━━━━━ INPUT DATA
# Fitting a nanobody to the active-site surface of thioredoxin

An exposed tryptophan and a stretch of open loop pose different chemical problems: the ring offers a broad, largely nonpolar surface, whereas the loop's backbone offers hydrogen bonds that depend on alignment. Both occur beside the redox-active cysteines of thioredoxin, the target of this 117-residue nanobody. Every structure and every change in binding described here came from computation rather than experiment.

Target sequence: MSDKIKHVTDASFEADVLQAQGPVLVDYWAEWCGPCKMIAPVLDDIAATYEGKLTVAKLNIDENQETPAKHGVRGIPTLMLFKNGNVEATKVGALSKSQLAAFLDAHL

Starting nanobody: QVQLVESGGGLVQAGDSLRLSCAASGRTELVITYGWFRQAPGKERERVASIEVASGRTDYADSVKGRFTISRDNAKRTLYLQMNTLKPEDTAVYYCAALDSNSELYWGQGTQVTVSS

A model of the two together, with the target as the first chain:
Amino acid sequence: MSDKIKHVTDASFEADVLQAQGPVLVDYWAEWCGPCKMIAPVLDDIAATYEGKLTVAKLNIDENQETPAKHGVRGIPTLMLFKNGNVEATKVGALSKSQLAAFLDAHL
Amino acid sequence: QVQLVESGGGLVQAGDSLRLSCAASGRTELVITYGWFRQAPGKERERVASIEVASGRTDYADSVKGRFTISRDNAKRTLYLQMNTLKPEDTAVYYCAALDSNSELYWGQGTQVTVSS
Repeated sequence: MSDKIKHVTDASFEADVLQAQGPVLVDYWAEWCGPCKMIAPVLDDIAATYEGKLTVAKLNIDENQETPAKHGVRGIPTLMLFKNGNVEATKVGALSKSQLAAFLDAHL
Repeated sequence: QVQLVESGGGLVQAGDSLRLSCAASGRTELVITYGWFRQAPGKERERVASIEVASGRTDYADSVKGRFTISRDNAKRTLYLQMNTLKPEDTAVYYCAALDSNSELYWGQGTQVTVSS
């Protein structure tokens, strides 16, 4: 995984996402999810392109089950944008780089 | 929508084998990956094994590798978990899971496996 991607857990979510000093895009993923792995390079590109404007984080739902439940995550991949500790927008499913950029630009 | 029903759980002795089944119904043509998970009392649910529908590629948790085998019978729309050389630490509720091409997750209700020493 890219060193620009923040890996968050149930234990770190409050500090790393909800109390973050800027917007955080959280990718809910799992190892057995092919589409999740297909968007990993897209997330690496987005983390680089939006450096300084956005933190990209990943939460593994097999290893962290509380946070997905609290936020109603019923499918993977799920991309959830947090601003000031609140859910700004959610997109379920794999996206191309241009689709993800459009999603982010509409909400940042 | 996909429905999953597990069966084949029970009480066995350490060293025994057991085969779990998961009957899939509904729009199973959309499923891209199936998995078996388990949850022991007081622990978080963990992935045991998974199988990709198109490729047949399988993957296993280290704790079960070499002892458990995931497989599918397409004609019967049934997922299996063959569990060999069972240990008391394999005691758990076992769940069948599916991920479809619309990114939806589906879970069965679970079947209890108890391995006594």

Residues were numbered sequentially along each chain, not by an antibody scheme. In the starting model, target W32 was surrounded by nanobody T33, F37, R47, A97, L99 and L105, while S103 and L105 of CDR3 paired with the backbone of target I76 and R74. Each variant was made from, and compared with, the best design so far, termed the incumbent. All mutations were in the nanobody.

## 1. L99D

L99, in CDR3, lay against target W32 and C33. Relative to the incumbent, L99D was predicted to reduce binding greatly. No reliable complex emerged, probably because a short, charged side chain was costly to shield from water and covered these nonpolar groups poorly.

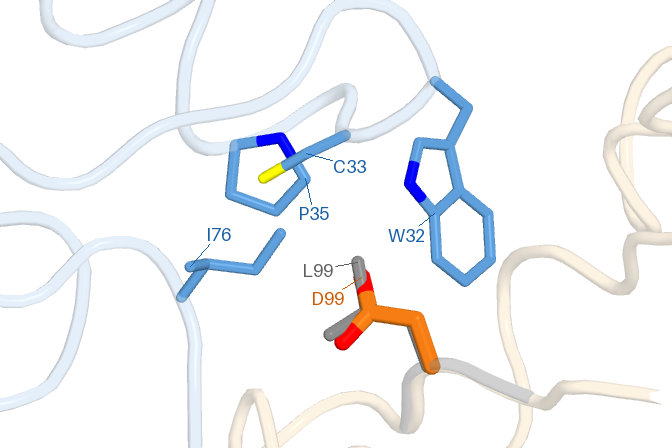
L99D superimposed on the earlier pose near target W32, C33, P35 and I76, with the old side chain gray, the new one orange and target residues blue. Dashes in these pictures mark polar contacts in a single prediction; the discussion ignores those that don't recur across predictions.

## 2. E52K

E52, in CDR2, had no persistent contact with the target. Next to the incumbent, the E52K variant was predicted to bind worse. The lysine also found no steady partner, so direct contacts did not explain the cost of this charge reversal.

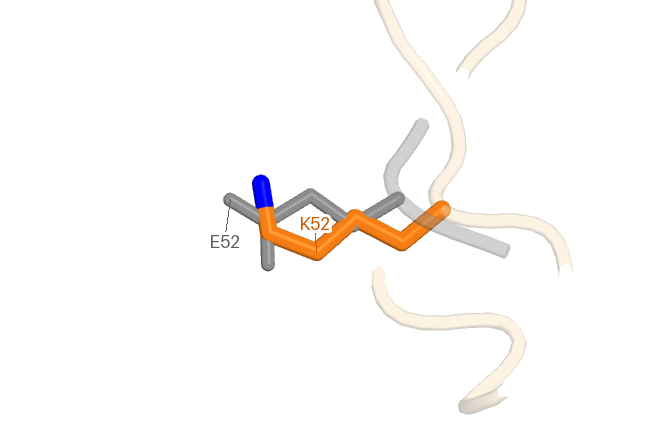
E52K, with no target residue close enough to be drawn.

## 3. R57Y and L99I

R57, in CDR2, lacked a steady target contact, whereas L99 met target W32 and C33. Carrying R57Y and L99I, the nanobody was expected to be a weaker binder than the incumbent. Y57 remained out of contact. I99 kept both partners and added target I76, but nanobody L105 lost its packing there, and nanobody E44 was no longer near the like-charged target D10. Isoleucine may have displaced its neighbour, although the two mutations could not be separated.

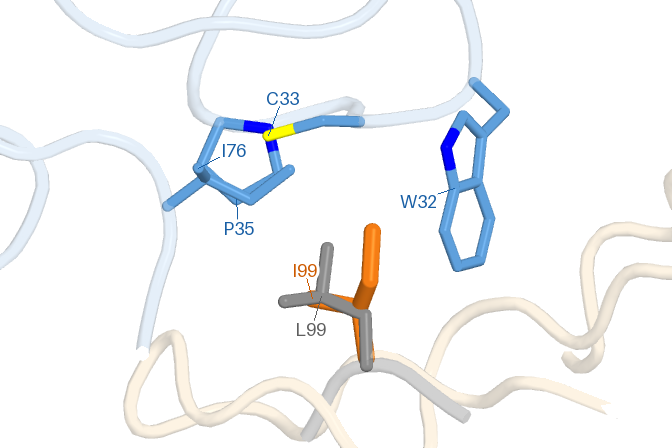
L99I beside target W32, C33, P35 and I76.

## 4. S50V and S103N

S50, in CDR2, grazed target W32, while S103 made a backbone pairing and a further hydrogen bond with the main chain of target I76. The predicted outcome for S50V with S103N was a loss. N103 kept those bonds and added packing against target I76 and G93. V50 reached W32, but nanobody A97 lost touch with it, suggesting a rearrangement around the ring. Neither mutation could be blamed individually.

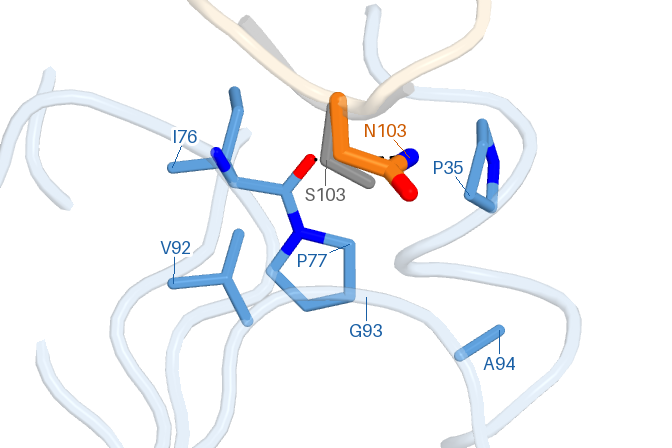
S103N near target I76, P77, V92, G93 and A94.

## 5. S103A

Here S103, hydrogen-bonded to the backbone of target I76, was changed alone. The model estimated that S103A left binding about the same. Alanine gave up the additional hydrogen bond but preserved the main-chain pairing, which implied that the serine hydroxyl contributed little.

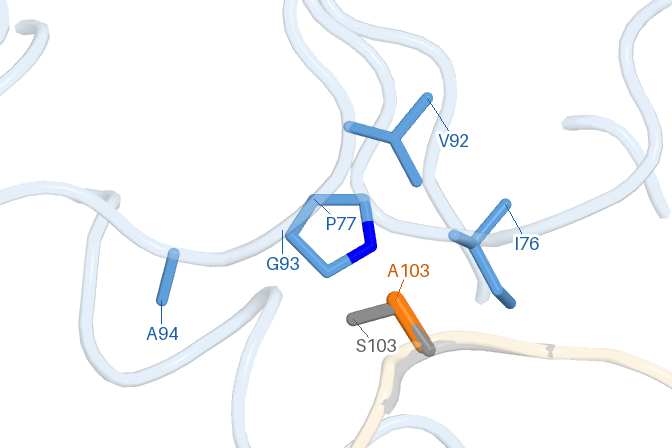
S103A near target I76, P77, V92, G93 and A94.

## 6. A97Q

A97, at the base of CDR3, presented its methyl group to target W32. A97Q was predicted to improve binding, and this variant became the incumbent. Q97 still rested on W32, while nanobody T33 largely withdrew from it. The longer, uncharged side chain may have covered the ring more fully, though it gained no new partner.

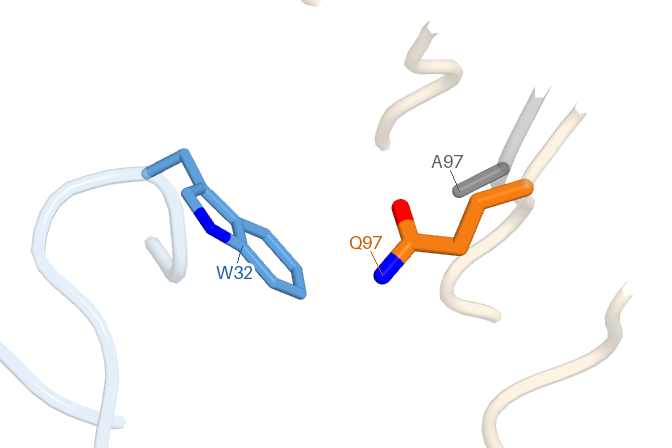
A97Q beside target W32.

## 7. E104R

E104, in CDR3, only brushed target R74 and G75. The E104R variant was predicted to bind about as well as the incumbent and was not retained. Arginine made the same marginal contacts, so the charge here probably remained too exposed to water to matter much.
━━━━━━━━━━
All of the records above should be reproduced exactly, with the pictures left out.

# Fitting a nanobody to the active-site surface of thioredoxin

An exposed tryptophan and a stretch of open loop pose different chemical problems: the ring offers a broad, largely nonpolar surface, whereas the loop's backbone offers hydrogen bonds that depend on alignment. Both occur beside the redox-active cysteines of thioredoxin, the target of this 117-residue nanobody. Every structure and every change in binding described here came from computation rather than experiment.

Target sequence: MSDKIKHVTDASFEADVLQAQGPVLVDYWAEWCGPCKMIAPVLDDIAATYEGKLTVAKLNIDENQETPAKHGVRGIPTLMLFKNGNVEATKVGALSKSQLAAFLDAHL

Starting nanobody: QVQLVESGGGLVQAGDSLRLSCAASGRTELVITYGWFRQAPGKERERVASIEVASGRTDYADSVKGRFTISRDNAKRTLYLQMNTLKPEDTAVYYCAALDSNSELYWGQGTQVTVSS

A model of the two together, with the target as the first chain:
Amino acid sequence: MSDKIKHVTDASFEADVLQAQGPVLVDYWAEWCGPCKMIAPVLDDIAATYEGKLTVAKLNIDENQETPAKHGVRGIPTLMLFKNGNVEATKVGALSKSQLAAFLDAHL
Amino acid sequence: QVQLVESGGGLVQAGDSLRLSCAASGRTELVITYGWFRQAPGKERERVASIEVASGRTDYADSVKGRFTISRDNAKRTLYLQMNTLKPEDTAVYYCAALDSNSELYWGQGTQVTVSS
Repeated sequence: MSDKIKHVTDASFEADVLQAQGPVLVDYWAEWCGPCKMIAPVLDDIAATYEGKLTVAKLNIDENQETPAKHGVRGIPTLMLFKNGNVEATKVGALSKSQLAAFLDAHL
Repeated sequence: QVQLVESGGGLVQAGDSLRLSCAASGRTELVITYGWFRQAPGKERERVASIEVASGRTDYADSVKGRFTISRDNAKRTLYLQMNTLKPEDTAVYYCAALDSNSELYWGQGTQVTVSS
């Protein structure tokens, strides 16, 4: 995984996402999810392109089950944008780089 | 929508084998990956094994590798978990899971496996 991607857990979510000093895009993923792995390079590109404007984080739902439940995550991949500790927008499913950029630009 | 029903759980002795089944119904043509998970009392649910529908590629948790085998019978729309050389630490509720091409997750209700020493 890219060193620009923040890996968050149930234990770190409050500090790393909800109390973050800027917007955080959280990718809910799992190892057995092919589409999740297909968007990993897209997330690496987005983390680089939006450096300084956005933190990209990943939460593994097999290893962290509380946070997905609290936020109603019923499918993977799920991309959830947090601003000031609140859910700004959610997109379920794999996206191309241009689709993800459009999603982010509409909400940042 | 996909429905999953597990069966084949029970009480066995350490060293025994057991085969779990998961009957899939509904729009199973959309499923891209199936998995078996388990949850022991007081622990978080963990992935045991998974199988990709198109490729047949399988993957296993280290704790079960070499002892458990995931497989599918397409004609019967049934997922299996063959569990060999069972240990008391394999005691758990076992769940069948599916991920479809619309990114939806589906879970069965679970079947209890108890391995006594």

Residues were numbered sequentially along each chain, not by an antibody scheme. In the starting model, target W32 was surrounded by nanobody T33, F37, R47, A97, L99 and L105, while S103 and L105 of CDR3 paired with the backbone of target I76 and R74. Each variant was made from, and compared with, the best design so far, termed the incumbent. All mutations were in the nanobody.

## 1. L99D

L99, in CDR3, lay against target W32 and C33. Relative to the incumbent, L99D was predicted to reduce binding greatly. No reliable complex emerged, probably because a short, charged side chain was costly to shield from water and covered these nonpolar groups poorly.

L99D superimposed on the earlier pose near target W32, C33, P35 and I76, with the old side chain gray, the new one orange and target residues blue. Dashes in these pictures mark polar contacts in a single prediction; the discussion ignores those that don't recur across predictions.

## 2. E52K

E52, in CDR2, had no persistent contact with the target. Next to the incumbent, the E52K variant was predicted to bind worse. The lysine also found no steady partner, so direct contacts did not explain the cost of this charge reversal.

E52K, with no target residue close enough to be drawn.

## 3. R57Y and L99I

R57, in CDR2, lacked a steady target contact, whereas L99 met target W32 and C33. Carrying R57Y and L99I, the nanobody was expected to be a weaker binder than the incumbent. Y57 remained out of contact. I99 kept both partners and added target I76, but nanobody L105 lost its packing there, and nanobody E44 was no longer near the like-charged target D10. Isoleucine may have displaced its neighbour, although the two mutations could not be separated.

L99I beside target W32, C33, P35 and I76.

## 4. S50V and S103N

S50, in CDR2, grazed target W32, while S103 made a backbone pairing and a further hydrogen bond with the main chain of target I76. The predicted outcome for S50V with S103N was a loss. N103 kept those bonds and added packing against target I76 and G93. V50 reached W32, but nanobody A97 lost touch with it, suggesting a rearrangement around the ring. Neither mutation could be blamed individually.

S103N near target I76, P77, V92, G93 and A94.

## 5. S103A

Here S103, hydrogen-bonded to the backbone of target I76, was changed alone. The model estimated that S103A left binding about the same. Alanine gave up the additional hydrogen bond but preserved the main-chain pairing, which implied that the serine hydroxyl contributed little.

S103A near target I76, P77, V92, G93 and A94.

## 6. A97Q

A97, at the base of CDR3, presented its methyl group to target W32. A97Q was predicted to improve binding, and this variant became the incumbent. Q97 still rested on W32, while nanobody T33 largely withdrew from it. The longer, uncharged side chain may have covered the ring more fully, though it gained no new partner.

A97Q beside target W32.

## 7. E104R

E104, in CDR3, only brushed target R74 and G75. The E104R variant was predicted to bind about as well as the incumbent and was not retained. Arginine made the same marginal contacts, so the charge here probably remained too exposed to water to matter much.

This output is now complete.